ASSIGNMENT:
Identify each line below containing the string "interface" and copy it.

(Records from a data collection)
╔══

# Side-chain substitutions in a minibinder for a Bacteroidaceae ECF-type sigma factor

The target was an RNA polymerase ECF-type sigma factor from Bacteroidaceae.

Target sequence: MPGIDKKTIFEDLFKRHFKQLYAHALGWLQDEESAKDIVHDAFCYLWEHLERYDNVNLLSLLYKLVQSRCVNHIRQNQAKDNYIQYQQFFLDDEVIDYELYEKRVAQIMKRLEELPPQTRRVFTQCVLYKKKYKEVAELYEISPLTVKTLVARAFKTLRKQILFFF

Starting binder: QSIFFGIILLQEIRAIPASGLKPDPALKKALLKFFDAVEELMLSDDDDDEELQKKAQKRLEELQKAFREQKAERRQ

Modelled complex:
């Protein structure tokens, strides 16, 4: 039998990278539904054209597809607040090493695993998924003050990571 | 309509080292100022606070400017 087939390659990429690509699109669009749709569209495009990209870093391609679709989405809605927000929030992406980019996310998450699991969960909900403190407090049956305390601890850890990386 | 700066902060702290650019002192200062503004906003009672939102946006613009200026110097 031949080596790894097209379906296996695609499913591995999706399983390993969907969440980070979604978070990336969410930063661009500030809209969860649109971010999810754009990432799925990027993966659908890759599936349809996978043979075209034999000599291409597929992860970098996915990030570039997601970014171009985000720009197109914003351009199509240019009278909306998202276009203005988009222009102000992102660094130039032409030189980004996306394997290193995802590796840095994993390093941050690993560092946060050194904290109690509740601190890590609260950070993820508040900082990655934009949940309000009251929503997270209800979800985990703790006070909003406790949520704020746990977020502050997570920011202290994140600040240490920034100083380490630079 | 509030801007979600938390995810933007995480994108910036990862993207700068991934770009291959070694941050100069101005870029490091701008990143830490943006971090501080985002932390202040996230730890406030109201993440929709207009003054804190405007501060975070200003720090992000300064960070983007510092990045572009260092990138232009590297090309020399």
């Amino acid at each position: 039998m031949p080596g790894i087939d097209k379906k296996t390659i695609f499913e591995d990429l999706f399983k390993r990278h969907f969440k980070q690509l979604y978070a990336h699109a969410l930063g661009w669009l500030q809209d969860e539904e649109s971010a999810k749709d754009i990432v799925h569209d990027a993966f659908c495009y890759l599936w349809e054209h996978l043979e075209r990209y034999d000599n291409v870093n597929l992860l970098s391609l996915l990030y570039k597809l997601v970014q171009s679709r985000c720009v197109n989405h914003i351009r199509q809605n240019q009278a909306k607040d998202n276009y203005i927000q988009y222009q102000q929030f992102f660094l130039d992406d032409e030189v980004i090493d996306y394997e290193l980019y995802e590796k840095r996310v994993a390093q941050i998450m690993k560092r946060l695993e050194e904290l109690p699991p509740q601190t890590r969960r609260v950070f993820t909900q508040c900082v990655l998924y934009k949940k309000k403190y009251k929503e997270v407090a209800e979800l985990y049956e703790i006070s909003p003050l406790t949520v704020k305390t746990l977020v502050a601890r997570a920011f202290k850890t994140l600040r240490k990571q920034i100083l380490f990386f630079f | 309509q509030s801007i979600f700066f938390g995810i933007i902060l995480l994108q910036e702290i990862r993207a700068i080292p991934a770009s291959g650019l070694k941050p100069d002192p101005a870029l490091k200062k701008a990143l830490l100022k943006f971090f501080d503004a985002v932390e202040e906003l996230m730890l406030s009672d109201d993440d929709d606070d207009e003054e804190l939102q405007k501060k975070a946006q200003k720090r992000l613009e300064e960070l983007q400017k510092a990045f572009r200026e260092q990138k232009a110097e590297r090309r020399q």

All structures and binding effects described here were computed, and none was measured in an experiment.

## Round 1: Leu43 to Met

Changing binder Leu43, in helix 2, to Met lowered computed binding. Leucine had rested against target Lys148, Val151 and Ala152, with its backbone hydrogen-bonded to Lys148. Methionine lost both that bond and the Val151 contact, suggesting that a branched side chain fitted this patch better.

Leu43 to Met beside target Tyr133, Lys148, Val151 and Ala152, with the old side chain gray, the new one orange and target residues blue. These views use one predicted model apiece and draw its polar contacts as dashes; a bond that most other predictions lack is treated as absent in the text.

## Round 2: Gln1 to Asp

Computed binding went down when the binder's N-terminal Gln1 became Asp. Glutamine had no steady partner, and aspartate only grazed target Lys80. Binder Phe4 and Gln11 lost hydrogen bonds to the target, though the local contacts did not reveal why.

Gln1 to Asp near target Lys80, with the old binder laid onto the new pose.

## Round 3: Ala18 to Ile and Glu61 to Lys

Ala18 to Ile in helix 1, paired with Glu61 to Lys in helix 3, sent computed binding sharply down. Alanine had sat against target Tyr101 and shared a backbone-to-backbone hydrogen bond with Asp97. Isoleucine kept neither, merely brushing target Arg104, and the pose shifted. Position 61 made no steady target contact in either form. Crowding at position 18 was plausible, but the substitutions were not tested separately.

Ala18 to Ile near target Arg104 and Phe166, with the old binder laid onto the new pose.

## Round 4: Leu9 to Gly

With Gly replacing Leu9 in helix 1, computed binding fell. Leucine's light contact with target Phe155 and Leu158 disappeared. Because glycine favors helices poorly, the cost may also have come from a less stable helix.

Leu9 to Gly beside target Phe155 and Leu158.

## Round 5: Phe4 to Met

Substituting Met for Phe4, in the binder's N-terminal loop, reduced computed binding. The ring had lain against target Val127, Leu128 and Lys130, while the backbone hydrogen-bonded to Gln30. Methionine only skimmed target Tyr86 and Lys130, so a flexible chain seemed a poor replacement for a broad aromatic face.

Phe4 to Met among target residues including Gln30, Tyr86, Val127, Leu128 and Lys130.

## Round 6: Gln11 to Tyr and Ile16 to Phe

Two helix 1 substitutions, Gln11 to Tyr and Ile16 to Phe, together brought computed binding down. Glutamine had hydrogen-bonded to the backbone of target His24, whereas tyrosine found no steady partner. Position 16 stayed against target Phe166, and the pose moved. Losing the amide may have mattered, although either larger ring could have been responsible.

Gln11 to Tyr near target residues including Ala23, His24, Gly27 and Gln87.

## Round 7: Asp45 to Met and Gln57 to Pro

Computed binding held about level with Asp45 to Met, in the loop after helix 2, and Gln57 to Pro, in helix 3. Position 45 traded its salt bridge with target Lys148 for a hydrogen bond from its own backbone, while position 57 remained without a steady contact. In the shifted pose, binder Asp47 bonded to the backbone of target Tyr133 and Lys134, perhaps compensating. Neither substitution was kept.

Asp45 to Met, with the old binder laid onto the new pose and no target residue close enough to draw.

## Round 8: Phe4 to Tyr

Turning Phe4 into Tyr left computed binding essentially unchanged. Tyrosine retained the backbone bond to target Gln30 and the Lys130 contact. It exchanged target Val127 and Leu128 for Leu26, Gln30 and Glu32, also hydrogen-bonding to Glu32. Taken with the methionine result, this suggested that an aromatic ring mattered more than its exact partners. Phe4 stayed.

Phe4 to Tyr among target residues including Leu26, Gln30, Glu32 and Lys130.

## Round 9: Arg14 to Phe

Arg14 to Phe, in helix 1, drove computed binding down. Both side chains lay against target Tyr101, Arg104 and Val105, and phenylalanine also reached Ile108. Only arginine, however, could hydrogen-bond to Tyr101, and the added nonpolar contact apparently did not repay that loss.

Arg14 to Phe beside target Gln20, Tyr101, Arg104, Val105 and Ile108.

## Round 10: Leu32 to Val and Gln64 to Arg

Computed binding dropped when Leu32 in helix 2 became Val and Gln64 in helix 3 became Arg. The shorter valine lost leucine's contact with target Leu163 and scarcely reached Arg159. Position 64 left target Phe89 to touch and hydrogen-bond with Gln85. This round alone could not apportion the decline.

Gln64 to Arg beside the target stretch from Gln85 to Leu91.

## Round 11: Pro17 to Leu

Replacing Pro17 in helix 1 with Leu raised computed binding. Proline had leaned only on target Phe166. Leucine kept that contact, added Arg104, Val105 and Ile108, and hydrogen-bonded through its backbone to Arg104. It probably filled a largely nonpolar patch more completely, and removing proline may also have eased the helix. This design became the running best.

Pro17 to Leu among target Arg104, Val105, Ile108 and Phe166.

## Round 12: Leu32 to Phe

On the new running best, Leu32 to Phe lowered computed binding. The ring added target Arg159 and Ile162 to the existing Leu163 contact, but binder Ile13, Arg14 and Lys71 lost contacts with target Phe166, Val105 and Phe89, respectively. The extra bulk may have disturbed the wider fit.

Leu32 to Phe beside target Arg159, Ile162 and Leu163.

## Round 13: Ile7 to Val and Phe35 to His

╚══
╔══

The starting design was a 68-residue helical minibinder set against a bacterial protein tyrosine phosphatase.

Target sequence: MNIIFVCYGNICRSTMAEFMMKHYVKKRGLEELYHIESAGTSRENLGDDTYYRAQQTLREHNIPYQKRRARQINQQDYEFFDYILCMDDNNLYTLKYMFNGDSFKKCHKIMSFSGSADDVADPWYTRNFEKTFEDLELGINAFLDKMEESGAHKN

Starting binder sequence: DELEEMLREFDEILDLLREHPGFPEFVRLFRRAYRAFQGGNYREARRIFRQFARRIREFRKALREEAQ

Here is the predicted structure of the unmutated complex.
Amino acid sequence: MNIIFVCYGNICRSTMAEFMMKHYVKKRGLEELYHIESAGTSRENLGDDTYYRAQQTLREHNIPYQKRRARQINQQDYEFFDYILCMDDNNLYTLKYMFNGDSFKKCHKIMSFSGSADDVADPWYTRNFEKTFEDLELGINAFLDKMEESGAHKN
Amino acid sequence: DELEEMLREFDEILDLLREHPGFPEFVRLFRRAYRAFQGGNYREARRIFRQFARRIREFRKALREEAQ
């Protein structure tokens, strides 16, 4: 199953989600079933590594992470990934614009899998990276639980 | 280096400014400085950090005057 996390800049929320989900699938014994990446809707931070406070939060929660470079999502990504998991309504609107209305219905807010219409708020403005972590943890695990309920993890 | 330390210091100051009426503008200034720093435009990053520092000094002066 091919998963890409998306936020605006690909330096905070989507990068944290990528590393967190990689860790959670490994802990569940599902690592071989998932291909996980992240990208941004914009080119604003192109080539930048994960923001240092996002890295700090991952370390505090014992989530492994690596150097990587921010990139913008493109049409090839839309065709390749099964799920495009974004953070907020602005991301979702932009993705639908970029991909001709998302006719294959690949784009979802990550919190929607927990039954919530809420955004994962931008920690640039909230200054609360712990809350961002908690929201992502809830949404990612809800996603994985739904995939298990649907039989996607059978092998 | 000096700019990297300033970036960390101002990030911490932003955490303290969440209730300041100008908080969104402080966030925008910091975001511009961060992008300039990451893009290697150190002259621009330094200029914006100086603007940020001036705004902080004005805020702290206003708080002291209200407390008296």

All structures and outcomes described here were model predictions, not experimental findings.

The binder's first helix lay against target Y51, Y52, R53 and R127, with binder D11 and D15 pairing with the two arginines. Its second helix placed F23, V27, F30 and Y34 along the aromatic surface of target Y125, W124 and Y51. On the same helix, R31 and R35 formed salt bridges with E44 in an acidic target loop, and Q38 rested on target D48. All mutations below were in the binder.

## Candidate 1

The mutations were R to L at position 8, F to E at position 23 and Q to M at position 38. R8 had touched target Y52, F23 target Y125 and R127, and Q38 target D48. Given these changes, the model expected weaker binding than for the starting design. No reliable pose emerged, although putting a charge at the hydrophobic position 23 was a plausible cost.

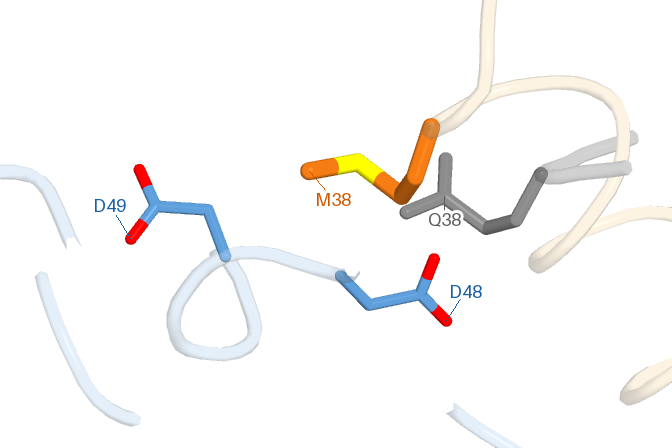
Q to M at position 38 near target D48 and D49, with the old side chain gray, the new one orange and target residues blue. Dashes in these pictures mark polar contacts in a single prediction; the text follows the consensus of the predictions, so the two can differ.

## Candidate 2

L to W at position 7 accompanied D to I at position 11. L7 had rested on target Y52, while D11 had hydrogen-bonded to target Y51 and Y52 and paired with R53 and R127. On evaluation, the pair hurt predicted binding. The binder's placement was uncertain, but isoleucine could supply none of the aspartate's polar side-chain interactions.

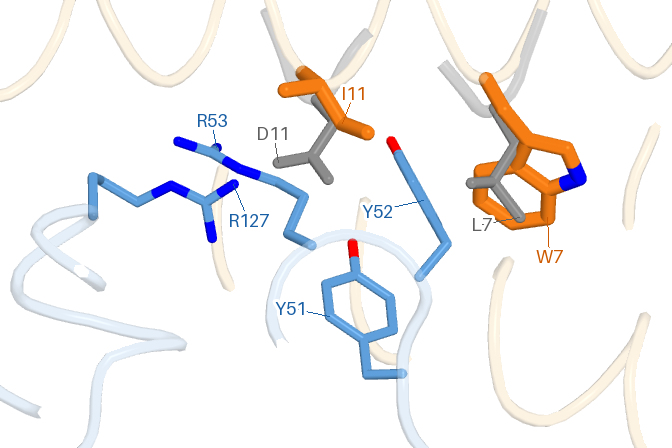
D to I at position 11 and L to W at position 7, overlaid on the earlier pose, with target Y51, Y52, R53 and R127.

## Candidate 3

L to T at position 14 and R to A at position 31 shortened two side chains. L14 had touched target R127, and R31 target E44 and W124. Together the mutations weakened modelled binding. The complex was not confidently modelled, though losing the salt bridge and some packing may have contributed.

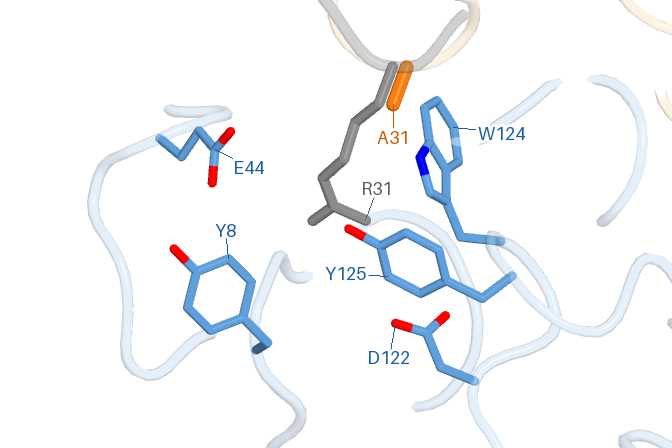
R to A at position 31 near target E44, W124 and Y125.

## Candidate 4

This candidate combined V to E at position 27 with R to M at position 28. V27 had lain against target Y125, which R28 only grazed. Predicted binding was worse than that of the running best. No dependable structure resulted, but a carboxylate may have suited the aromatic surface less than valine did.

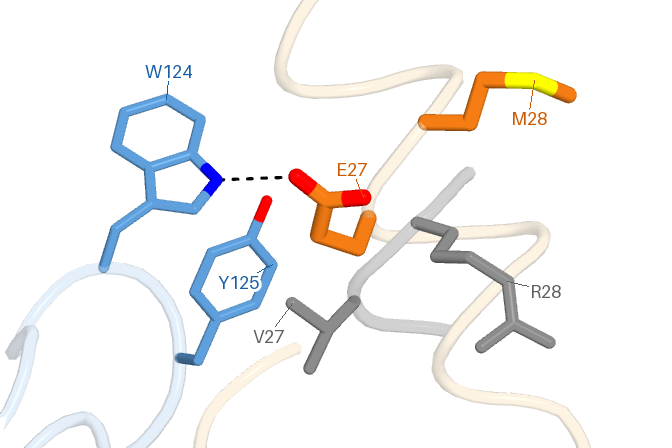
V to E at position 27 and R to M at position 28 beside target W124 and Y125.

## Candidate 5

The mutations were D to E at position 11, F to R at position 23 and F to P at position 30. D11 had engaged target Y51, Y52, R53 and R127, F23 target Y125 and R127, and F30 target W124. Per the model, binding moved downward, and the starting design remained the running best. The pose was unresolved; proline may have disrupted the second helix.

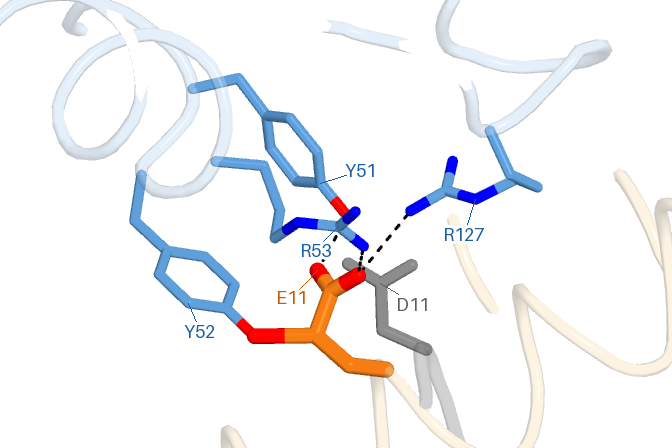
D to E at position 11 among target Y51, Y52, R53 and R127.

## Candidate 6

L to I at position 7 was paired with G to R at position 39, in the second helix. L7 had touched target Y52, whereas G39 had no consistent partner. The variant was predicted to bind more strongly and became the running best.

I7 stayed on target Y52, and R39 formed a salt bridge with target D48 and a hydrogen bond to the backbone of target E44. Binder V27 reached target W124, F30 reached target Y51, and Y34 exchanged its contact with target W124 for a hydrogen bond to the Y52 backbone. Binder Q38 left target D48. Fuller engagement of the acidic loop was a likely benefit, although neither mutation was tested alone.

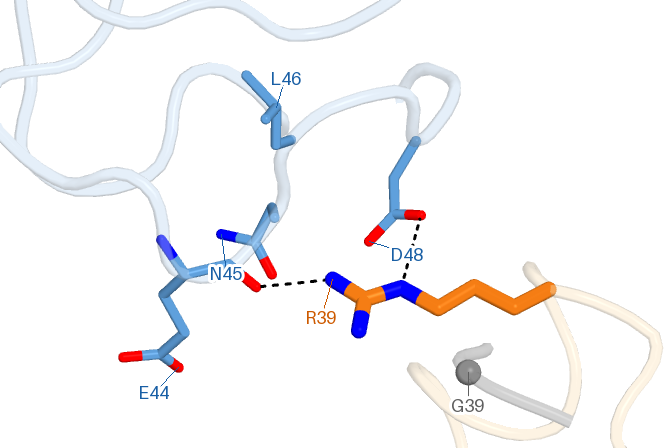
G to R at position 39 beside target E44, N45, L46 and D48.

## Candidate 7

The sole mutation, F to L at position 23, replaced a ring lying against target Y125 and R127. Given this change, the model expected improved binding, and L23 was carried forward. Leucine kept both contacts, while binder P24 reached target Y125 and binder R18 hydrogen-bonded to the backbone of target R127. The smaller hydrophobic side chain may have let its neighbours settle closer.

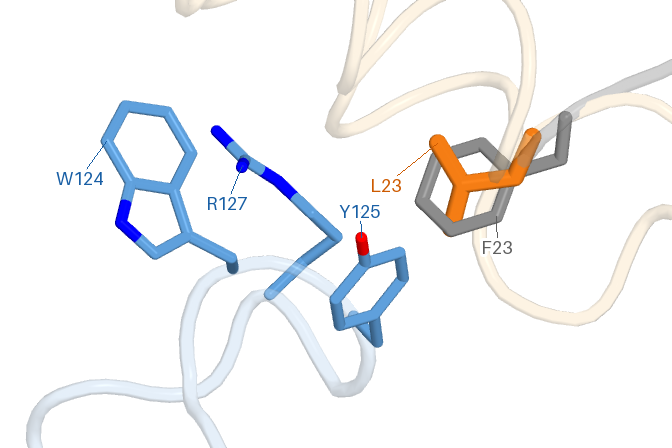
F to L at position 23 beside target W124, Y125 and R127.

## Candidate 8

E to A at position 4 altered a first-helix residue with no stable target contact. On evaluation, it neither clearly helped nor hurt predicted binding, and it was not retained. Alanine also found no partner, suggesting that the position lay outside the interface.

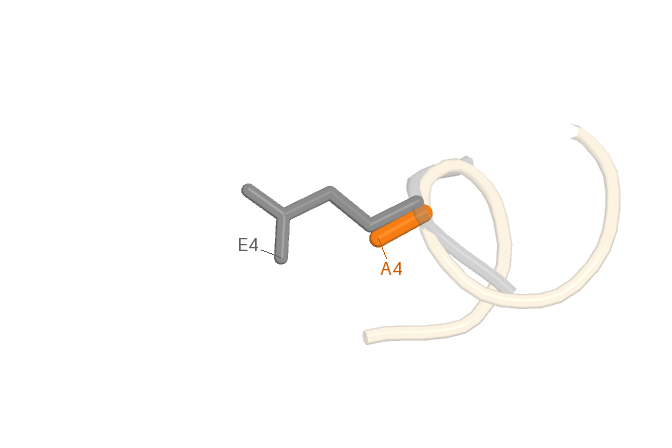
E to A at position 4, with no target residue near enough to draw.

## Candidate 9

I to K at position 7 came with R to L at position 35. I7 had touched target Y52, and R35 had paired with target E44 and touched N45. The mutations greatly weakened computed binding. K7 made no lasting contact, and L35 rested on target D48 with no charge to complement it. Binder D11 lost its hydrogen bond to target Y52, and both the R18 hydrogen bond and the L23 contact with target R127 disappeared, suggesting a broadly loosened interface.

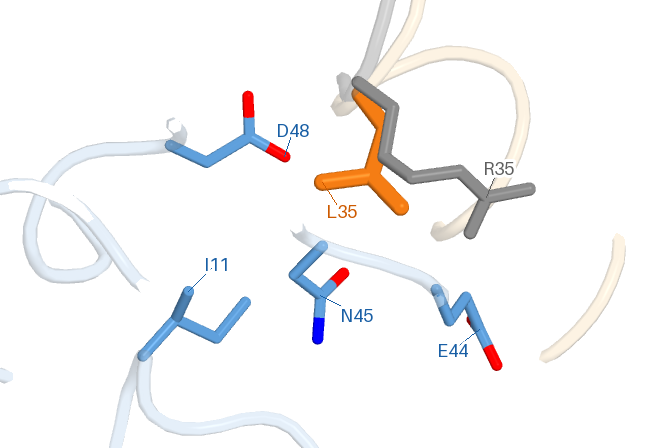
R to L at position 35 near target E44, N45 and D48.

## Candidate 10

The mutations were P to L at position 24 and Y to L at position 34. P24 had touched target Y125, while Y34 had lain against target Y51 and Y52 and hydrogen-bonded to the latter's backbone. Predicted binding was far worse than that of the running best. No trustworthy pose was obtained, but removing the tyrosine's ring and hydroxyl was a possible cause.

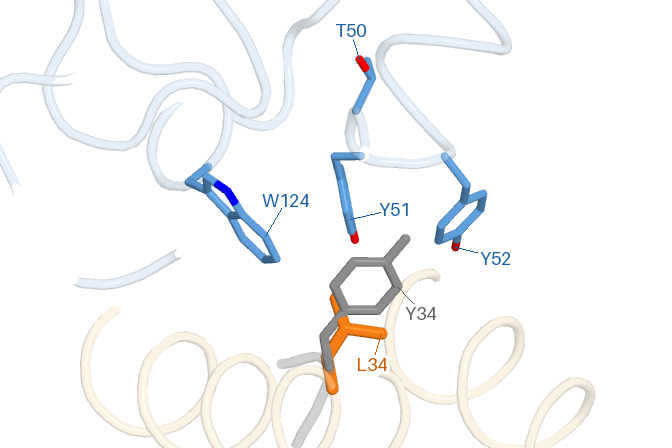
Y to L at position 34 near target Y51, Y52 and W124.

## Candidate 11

╚══
╔══

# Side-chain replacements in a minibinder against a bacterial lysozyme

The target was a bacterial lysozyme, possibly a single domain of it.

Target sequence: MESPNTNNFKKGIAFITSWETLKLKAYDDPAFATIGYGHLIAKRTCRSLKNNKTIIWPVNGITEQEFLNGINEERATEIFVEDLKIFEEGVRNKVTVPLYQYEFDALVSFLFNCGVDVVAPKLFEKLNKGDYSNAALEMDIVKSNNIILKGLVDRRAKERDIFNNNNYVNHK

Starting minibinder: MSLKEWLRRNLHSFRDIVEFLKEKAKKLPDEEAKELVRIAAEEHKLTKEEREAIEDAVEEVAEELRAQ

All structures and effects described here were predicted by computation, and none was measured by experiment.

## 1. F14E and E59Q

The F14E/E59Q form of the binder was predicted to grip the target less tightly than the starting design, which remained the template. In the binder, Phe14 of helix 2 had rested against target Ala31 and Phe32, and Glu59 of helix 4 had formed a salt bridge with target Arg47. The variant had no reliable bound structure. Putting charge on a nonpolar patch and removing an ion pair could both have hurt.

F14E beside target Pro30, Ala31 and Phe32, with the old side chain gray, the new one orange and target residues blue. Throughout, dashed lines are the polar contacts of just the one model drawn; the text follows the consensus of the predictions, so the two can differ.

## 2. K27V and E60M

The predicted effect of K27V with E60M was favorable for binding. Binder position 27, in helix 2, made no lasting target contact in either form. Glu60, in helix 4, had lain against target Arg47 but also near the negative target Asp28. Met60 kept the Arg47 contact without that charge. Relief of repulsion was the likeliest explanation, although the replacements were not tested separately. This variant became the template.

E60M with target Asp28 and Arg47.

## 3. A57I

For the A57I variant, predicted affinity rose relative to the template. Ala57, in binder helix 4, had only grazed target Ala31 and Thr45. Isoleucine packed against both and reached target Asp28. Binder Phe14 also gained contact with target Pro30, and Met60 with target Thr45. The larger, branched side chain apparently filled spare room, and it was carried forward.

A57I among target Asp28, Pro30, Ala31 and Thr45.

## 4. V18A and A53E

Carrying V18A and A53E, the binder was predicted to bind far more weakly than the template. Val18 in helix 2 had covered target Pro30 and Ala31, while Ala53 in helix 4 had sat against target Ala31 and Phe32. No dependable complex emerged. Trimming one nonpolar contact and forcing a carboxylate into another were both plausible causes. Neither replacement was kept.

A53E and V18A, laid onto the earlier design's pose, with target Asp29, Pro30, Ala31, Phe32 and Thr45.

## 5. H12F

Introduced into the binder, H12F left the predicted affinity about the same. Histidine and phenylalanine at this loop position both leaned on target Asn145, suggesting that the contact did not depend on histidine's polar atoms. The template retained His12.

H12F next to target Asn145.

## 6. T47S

╚══

EXERCISE RESULT:
E to A at position 4 altered a first-helix residue with no stable target contact. On evaluation, it neither clearly helped nor hurt predicted binding, and it was not retained. Alanine also found no partner, suggesting that the position lay outside the interface.
I to K at position 7 came with R to L at position 35. I7 had touched target Y52, and R35 had paired with target E44 and touched N45. The mutations greatly weakened computed binding. K7 made no lasting contact, and L35 rested on target D48 with no charge to complement it. Binder D11 lost its hydrogen bond to target Y52, and both the R18 hydrogen bond and the L23 contact with target R127 disappeared, suggesting a broadly loosened interface.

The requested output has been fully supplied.